05 de maio de 2017 | 06h00

Não é fácil conciliar estudos e a tentativa de fazer carreira no futebol profissional. Histórias semelhantes ao caso de Sócrates, que se formou médico antes de se transferir para o Corinthians, e Zenon, formado professor de Educação Física no ano seguinte àquele em que se sagrou campeão brasileiro pelo Guarani, escasseiam à medida em que as décadas avançam, tendo em vista o nível de exigência e dedicação que o futebol exige.

Rafael Nava Ferreira, jogador em categorias de base do futebol de campo e de futsal que rodou por Palmeiras, São Paulo, Nacional e Círculo Militar, deparou-se com o dilema "estudo ou futebol" aos 15 anos de idade. Estava no Corinthians, e a diretoria amadora exigia que ele se dedicasse ao futsal no período matutino e ao futebol de campo no vespertino, sobrando o noturno para os estudos. "Meu pai não permitiu, e tive que sair do Corinthians. Foi muito frustrante", diz o empresário, hoje um dos sócios da HTS (High Talent Sports), empresa que se propõe a facilitar o acesso de garotos bons de bola a bolsas de estudo em universidades norte-americanas.

O próprio Rafael usou o talento futebolístico para estudar nos EUA: obteve bolsa na Embry-Riddle Aeronautical University, no Arizona, graduando-se no curso de administração.
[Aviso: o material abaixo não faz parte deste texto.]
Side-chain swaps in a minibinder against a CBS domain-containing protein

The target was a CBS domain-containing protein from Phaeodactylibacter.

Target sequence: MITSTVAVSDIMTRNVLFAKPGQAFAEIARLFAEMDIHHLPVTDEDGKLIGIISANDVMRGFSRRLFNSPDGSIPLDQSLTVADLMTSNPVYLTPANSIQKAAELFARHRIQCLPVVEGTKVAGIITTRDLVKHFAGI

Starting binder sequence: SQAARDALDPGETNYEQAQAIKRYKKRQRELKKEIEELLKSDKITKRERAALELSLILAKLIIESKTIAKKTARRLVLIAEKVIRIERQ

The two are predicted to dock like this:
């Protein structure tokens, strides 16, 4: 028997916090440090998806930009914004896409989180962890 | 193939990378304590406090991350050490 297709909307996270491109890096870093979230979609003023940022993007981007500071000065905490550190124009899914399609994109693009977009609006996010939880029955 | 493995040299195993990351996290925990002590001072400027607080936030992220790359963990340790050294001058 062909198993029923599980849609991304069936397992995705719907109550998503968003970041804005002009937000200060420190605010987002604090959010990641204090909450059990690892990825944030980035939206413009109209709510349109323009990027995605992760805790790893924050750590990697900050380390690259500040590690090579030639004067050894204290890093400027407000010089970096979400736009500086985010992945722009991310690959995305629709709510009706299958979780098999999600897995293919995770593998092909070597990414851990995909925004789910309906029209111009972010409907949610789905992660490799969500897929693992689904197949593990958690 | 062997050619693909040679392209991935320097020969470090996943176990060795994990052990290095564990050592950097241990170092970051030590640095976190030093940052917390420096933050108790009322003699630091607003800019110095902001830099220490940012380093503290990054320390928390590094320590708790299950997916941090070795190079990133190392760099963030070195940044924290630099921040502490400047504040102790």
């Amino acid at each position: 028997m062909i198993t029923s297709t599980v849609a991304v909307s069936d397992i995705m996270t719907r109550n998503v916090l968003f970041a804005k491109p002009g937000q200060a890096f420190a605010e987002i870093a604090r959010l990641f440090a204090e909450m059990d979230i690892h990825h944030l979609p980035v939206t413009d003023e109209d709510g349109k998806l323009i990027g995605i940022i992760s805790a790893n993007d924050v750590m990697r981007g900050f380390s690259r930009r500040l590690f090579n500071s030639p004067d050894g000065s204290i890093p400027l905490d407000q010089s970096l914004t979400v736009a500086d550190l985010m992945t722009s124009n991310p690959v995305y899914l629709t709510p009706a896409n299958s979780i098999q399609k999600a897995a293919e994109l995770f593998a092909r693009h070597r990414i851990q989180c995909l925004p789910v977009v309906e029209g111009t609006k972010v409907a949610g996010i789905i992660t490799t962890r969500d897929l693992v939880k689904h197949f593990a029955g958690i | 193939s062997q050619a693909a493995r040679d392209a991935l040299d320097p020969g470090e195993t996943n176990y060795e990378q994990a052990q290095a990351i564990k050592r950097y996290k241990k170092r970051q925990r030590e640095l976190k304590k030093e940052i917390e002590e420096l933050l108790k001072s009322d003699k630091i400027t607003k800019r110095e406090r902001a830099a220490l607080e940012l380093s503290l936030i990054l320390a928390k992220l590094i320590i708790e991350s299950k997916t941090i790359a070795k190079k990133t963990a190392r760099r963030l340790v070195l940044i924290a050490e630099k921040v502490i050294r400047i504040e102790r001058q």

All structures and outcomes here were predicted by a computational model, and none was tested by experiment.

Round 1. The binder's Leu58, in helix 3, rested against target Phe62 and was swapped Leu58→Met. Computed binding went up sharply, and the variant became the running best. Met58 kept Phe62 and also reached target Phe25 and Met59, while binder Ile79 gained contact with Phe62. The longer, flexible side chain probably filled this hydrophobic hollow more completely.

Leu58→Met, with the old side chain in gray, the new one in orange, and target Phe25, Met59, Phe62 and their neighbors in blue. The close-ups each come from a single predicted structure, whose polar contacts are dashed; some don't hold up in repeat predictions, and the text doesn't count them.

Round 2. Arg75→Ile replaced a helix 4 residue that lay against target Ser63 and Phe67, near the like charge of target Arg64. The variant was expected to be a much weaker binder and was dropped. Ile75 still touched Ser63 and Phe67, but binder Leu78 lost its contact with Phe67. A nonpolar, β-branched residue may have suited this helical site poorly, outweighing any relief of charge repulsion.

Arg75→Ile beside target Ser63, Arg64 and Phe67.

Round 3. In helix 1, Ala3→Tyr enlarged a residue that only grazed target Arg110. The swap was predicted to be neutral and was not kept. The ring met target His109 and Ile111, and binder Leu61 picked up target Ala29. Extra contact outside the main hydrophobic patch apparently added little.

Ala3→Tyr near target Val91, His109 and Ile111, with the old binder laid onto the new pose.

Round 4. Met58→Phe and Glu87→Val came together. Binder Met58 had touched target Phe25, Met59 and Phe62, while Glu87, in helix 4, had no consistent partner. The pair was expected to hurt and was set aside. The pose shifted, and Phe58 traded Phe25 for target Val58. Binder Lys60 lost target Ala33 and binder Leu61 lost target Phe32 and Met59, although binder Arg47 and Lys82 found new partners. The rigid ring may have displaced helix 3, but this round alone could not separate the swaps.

A formação foi importante para administrar a Açoforte, negócio de sua família. 

Percebendo que havia uma oportunidade empresarial, Rafael se associou a dois outros amigos que obtiveram bolsas nos EUA graças ao dom futebolístico para fundar a HTS, que tem como garoto-propaganda Lucas Moura, meia do PSG.

Funciona assim: a empresa realiza peneiras (que prefere chamar de seletivas) para avaliar o nível de destreza dos candidatos com a bola. Segundo Rafael, de 80% a 90% daqueles que se inscrevem têm nível para aspirar a algum percentual de bolsa em algum curso universitário nos EUA. Estruturada desde o ano passado, a HTS já realizou seletivas em São Paulo, Campinas, Ribeirão Preto e Campo Grande.

Após passar por esse crivo esportivo, o aspirante a bolsista tem seu preparo físico e acadêmico analisado. Para poder ser aquinhoado com uma bolsa, deverá atingir uma pontuação mínima no teste de inglês TOEFL e no SAT (que avalia o preparo escolar acumulado até o ensino médio). A HTS o orienta a correr atrás do preenchimento das lacunas, indicando até mesmo professores particulares.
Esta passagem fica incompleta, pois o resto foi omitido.